What is needed: Scan the lines below for the string "docking" and copy every one that has it.

Recorded data:

--------------------

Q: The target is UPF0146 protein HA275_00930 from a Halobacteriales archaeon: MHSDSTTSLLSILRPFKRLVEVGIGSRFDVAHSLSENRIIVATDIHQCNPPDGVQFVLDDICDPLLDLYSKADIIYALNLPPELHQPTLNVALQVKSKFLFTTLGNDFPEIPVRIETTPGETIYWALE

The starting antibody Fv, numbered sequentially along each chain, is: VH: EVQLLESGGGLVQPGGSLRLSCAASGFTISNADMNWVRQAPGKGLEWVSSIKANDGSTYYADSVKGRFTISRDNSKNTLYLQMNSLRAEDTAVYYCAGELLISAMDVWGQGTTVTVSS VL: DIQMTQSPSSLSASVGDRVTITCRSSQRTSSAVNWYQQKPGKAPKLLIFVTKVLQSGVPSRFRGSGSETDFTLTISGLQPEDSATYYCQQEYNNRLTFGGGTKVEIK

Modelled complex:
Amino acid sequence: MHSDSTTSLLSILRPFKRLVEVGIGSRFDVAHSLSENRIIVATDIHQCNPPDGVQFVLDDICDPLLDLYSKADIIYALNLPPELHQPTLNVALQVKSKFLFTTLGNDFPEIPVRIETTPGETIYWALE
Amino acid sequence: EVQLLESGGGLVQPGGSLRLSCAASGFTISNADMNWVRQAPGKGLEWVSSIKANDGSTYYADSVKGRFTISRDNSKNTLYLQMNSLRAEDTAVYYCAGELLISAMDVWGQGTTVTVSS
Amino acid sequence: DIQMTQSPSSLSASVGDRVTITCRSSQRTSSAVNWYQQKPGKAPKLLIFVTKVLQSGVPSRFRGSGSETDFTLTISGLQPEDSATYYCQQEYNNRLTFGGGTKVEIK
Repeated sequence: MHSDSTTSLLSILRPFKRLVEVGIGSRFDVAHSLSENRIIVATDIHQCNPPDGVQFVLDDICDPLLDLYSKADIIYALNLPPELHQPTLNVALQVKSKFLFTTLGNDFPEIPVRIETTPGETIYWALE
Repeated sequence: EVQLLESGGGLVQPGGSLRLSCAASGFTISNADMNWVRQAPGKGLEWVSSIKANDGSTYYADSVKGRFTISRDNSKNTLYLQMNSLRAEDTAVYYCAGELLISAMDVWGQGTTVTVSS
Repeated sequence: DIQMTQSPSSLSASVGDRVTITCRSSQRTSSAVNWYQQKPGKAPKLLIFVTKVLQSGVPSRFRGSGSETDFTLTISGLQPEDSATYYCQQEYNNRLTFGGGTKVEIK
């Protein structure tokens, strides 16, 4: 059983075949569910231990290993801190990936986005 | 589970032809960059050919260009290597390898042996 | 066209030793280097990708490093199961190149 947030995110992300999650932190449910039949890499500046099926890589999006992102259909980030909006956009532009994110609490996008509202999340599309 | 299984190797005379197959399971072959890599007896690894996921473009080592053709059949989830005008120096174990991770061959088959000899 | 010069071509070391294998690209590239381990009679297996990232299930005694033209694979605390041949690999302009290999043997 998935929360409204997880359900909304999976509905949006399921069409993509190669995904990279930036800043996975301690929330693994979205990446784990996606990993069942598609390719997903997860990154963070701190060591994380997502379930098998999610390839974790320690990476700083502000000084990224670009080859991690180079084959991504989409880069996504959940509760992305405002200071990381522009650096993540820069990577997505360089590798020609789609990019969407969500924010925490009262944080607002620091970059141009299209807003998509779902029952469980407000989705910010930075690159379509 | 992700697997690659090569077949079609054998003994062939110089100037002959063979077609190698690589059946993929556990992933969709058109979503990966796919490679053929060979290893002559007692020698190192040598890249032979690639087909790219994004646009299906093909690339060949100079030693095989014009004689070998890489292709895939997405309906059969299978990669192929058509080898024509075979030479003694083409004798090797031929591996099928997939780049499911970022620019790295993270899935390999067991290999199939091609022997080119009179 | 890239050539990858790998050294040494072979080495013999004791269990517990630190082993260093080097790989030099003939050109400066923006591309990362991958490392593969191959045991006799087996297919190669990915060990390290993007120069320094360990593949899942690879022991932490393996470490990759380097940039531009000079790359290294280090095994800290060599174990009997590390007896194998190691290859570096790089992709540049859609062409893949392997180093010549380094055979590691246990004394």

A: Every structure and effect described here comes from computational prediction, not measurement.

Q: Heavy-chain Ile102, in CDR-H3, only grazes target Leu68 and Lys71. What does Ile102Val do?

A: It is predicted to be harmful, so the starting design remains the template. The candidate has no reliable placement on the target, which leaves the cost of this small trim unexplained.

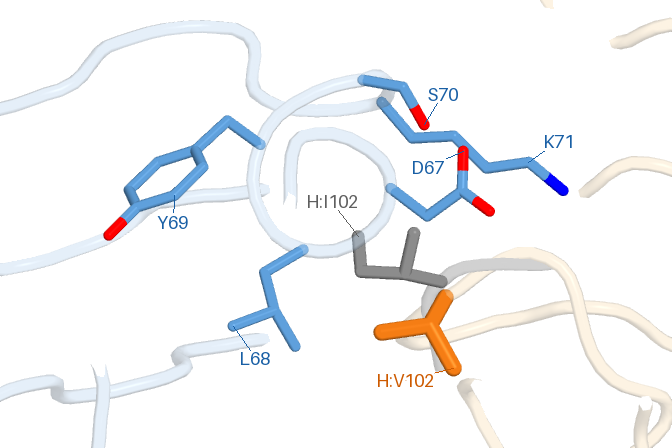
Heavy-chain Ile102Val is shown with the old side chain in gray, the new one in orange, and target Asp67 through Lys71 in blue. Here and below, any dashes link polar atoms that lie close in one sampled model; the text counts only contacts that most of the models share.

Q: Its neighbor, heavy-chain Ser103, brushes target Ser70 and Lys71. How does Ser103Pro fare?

--------------------

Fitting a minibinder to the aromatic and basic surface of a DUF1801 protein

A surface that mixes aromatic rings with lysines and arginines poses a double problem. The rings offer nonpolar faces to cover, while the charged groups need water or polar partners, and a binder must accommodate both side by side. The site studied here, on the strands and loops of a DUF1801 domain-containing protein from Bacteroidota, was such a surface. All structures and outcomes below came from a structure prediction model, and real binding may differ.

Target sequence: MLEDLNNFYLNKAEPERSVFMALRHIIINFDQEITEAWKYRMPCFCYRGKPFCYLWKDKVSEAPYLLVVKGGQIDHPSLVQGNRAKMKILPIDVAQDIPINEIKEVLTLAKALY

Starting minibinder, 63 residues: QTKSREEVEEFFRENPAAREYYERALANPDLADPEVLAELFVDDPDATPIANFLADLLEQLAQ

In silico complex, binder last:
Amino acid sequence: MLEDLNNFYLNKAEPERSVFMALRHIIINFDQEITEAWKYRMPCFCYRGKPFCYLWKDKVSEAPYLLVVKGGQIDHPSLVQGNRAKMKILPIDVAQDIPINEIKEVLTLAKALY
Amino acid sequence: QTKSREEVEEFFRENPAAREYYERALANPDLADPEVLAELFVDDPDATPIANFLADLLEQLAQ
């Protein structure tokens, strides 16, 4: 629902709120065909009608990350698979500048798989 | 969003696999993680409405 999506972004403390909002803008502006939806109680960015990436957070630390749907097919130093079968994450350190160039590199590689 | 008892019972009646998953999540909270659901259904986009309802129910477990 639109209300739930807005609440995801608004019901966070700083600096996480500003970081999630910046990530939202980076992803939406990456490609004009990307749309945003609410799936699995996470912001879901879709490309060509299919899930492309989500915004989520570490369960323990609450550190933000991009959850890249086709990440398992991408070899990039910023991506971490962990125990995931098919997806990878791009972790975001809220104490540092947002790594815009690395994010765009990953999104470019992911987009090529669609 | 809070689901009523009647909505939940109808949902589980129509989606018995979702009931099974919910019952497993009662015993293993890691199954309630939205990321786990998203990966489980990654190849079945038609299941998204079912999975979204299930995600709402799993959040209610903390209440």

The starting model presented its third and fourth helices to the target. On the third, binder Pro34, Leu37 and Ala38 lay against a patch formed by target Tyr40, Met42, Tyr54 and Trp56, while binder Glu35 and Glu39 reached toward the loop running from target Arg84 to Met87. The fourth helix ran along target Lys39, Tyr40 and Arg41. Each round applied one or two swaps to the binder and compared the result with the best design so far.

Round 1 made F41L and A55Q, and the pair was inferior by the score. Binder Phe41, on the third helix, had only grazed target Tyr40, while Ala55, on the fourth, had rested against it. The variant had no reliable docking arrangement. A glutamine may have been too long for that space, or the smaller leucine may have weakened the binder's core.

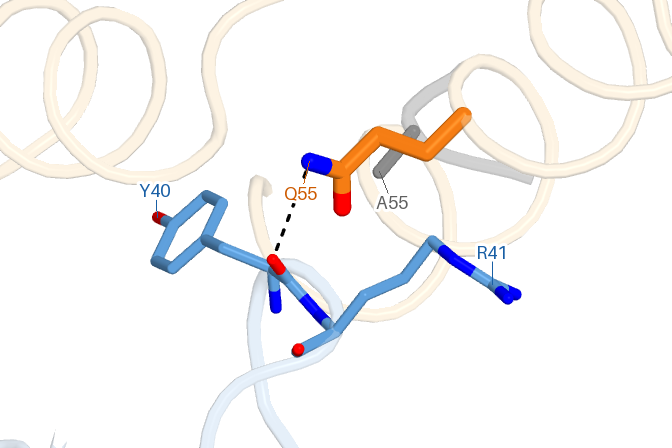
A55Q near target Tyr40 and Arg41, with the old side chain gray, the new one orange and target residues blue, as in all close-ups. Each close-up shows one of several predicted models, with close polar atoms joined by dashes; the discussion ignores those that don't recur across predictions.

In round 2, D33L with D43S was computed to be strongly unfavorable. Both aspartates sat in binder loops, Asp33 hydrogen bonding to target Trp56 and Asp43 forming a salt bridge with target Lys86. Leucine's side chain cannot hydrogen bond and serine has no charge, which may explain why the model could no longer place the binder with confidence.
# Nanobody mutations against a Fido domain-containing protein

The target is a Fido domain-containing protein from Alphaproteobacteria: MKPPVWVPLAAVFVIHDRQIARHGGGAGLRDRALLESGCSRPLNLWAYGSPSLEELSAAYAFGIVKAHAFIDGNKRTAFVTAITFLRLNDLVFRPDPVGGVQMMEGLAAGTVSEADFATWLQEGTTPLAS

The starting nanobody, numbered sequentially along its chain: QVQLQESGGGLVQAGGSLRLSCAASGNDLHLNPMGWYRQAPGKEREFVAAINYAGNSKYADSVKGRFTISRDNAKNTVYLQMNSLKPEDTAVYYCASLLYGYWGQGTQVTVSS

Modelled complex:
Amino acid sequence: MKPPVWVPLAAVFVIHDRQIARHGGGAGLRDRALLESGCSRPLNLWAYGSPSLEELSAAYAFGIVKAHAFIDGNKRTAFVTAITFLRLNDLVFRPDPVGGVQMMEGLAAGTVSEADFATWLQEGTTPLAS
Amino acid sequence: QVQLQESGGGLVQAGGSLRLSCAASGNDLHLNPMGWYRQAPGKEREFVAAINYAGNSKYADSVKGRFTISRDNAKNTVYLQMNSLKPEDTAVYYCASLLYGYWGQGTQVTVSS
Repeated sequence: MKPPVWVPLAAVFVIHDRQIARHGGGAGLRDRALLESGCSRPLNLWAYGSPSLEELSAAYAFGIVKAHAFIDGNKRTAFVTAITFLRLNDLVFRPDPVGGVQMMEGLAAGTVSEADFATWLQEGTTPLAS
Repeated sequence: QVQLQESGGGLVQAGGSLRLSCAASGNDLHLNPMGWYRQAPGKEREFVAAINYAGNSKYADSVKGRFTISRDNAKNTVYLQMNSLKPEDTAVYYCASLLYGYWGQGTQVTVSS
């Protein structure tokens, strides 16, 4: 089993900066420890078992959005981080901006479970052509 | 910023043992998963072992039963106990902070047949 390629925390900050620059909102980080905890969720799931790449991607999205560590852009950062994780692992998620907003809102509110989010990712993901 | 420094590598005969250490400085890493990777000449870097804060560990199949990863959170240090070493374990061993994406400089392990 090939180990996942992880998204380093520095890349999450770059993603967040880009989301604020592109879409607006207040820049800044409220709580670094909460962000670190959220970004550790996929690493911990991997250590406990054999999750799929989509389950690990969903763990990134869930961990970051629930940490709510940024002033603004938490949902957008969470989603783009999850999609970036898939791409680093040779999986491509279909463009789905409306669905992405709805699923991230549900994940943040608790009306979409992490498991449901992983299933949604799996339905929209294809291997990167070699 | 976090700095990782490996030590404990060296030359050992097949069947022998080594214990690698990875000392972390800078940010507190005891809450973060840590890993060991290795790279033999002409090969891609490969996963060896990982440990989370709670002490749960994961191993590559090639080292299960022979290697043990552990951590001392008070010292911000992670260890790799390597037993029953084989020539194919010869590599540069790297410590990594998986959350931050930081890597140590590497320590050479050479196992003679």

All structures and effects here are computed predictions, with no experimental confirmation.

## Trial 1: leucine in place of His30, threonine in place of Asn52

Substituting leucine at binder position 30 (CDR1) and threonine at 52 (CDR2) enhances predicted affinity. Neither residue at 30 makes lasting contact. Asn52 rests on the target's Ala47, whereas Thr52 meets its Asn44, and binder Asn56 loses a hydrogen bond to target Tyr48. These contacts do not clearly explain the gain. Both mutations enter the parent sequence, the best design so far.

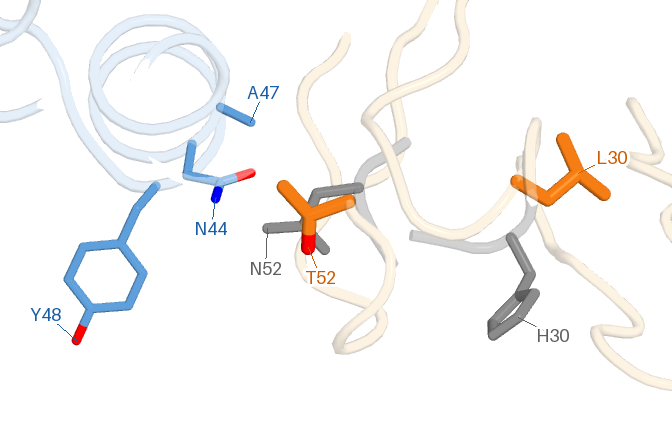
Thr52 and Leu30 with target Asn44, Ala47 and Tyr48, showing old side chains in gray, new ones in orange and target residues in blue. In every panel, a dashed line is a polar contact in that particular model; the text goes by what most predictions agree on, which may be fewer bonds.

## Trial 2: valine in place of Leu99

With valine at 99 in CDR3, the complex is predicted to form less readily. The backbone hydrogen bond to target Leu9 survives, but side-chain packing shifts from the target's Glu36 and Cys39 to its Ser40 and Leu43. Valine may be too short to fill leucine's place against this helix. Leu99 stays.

--------------------

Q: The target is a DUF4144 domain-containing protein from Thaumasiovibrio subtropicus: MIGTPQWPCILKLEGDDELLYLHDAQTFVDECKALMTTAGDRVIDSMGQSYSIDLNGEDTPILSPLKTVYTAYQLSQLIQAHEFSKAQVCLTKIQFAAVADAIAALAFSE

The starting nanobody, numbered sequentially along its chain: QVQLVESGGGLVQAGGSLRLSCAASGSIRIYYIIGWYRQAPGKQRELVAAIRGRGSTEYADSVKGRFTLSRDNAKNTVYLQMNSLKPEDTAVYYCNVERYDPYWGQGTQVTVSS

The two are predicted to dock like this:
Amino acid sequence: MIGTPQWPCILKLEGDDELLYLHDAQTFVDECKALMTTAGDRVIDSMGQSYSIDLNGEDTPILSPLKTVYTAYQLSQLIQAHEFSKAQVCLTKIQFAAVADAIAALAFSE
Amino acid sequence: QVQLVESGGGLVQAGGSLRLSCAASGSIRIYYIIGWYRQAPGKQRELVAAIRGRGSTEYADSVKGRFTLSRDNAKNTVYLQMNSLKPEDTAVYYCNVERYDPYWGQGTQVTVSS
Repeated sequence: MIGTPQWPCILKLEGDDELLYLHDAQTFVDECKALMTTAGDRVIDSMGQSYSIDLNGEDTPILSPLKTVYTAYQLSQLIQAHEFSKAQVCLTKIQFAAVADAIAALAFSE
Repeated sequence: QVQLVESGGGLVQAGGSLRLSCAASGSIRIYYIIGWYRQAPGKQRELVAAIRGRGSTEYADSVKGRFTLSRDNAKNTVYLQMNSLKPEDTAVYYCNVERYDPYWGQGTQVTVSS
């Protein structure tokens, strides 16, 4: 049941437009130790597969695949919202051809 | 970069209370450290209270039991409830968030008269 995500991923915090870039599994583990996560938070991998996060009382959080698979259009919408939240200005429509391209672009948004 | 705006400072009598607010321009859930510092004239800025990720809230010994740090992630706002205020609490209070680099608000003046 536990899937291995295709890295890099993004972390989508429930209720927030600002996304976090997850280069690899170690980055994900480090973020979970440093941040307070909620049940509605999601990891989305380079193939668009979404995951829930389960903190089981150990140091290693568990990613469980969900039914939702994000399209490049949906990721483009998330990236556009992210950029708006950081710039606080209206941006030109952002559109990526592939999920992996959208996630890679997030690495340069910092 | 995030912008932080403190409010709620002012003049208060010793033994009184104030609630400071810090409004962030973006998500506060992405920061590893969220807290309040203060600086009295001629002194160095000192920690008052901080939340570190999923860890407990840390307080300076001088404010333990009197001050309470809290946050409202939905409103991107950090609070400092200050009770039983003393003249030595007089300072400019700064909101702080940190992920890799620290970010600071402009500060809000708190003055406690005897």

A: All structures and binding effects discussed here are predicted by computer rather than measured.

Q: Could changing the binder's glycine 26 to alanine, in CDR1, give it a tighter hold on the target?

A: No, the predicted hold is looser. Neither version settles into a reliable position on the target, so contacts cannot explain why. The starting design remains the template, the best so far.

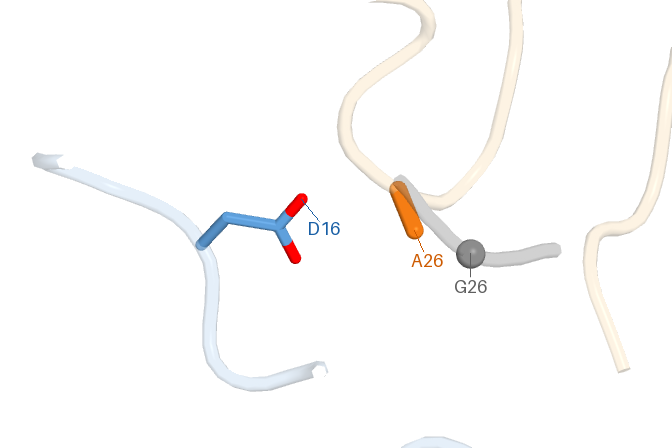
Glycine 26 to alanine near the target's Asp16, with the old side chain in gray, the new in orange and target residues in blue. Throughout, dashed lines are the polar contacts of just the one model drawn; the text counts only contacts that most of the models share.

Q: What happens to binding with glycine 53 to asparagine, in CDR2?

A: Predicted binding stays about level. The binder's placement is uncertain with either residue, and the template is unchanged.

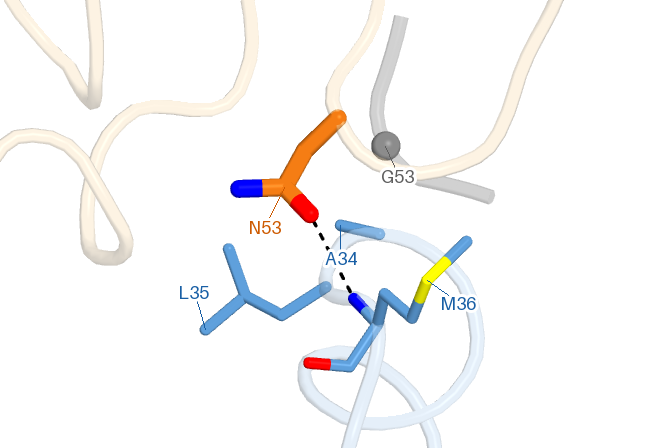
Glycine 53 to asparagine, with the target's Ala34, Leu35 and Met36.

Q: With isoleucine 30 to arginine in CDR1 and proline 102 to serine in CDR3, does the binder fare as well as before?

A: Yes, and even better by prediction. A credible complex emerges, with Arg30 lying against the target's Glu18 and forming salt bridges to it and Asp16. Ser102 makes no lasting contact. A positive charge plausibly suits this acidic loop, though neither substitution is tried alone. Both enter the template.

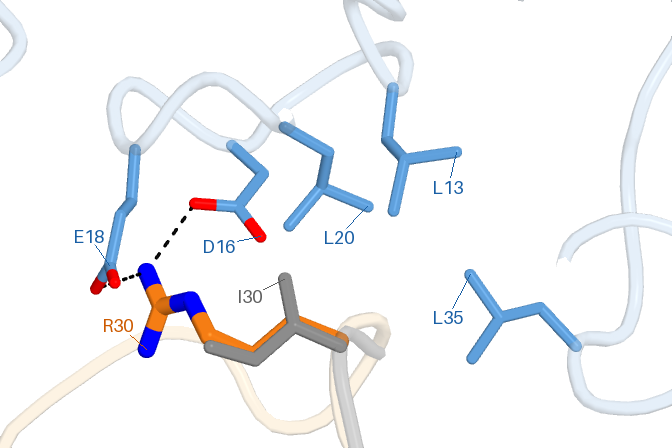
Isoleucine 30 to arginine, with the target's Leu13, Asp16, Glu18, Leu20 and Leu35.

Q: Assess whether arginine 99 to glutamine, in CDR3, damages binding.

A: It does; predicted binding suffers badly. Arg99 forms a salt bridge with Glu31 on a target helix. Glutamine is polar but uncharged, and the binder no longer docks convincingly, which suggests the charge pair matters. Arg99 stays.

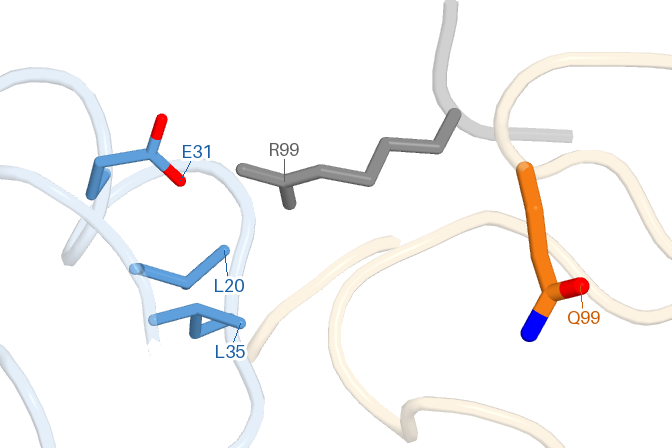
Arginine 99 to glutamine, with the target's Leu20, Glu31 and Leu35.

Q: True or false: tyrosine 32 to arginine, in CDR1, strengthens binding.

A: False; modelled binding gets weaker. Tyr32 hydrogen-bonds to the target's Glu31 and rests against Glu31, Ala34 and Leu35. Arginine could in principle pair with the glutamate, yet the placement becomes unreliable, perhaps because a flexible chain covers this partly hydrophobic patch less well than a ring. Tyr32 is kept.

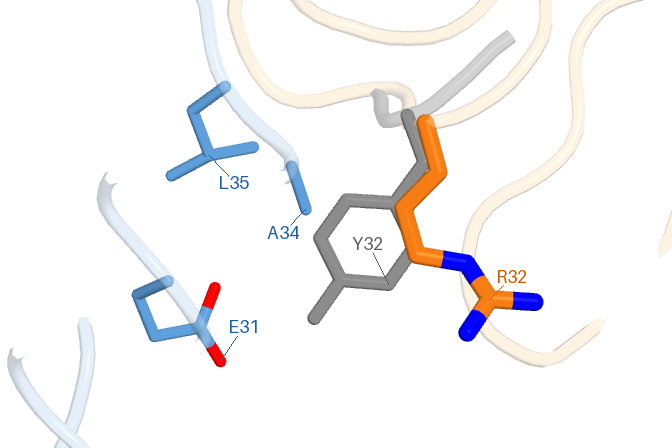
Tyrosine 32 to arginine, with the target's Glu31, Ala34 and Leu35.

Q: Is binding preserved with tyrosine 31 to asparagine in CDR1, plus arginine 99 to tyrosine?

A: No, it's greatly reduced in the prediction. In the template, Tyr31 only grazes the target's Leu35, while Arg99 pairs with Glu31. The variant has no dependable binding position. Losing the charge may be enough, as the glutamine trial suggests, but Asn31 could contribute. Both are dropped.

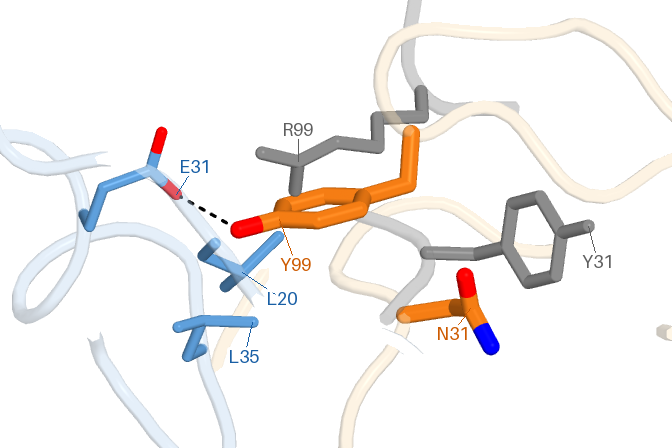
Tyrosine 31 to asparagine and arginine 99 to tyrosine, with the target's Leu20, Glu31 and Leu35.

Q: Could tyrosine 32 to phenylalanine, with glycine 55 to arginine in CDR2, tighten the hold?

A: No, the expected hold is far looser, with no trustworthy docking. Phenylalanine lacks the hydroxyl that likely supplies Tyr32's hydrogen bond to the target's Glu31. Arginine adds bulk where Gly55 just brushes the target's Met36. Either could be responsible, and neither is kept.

--------------------

Response:
Round 1 made F41L and A55Q, and the pair was inferior by the score. Binder Phe41, on the third helix, had only grazed target Tyr40, while Ala55, on the fourth, had rested against it. The variant had no reliable docking arrangement. A glutamine may have been too long for that space, or the smaller leucine may have weakened the binder's core.
A: No, the expected hold is far looser, with no trustworthy docking. Phenylalanine lacks the hydroxyl that likely supplies Tyr32's hydrogen bond to the target's Glu31. Arginine adds bulk where Gly55 just brushes the target's Met36. Either could be responsible, and neither is kept.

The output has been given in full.